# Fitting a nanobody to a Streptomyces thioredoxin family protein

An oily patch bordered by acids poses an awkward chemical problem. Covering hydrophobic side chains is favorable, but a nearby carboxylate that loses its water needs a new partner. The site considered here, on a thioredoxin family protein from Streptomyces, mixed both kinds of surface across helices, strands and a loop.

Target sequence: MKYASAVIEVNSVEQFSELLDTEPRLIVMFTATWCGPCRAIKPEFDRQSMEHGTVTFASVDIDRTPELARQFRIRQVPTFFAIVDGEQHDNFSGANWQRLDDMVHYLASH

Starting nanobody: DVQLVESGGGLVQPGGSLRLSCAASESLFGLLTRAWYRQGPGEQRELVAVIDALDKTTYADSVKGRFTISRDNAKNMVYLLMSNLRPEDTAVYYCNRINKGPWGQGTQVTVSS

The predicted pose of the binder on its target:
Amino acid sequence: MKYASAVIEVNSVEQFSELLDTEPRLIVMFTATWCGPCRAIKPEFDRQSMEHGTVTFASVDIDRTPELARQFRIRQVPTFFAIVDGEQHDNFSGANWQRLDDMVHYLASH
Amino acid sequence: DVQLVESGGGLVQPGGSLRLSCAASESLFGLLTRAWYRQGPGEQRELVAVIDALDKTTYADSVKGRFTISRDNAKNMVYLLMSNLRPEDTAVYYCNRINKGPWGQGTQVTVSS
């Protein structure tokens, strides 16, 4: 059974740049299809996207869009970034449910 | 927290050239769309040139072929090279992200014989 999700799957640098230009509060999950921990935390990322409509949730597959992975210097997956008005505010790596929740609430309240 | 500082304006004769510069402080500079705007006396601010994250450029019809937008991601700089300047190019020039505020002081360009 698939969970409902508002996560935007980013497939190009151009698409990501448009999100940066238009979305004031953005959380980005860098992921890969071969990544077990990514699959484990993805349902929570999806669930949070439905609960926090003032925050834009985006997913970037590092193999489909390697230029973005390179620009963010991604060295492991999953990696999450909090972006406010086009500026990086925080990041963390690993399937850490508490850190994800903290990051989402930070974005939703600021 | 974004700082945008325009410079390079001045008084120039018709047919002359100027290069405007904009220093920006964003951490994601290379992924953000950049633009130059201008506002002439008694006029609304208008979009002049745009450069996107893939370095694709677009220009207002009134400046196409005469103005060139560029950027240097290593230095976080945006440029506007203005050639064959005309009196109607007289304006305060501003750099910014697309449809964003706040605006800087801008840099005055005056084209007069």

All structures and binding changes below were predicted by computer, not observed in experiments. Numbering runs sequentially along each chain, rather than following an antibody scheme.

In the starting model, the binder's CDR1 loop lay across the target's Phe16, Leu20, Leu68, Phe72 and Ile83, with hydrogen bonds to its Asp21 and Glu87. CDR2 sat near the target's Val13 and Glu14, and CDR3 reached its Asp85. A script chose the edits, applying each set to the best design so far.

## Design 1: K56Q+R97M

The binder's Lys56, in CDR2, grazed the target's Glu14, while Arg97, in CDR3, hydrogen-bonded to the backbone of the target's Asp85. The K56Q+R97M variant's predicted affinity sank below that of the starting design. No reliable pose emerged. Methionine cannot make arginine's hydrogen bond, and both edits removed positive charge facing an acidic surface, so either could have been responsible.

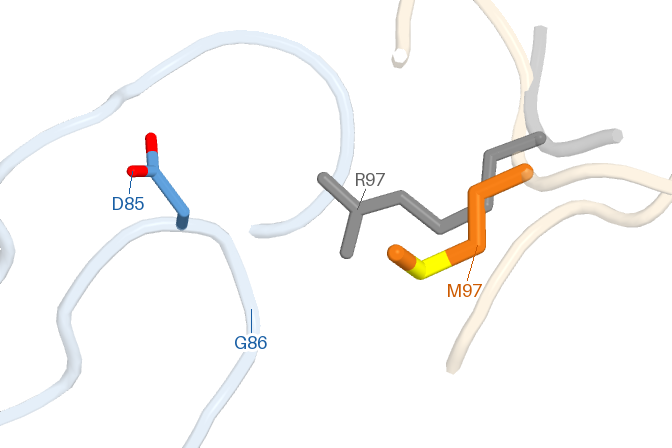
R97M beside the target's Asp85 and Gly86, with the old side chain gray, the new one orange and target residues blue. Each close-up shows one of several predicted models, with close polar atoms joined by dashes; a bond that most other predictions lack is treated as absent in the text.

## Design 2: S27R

§ **YOUR ASSIGNMENT**
Number of lines above that include "Amino": state it and nothing else.

§ **SOLUTION**
2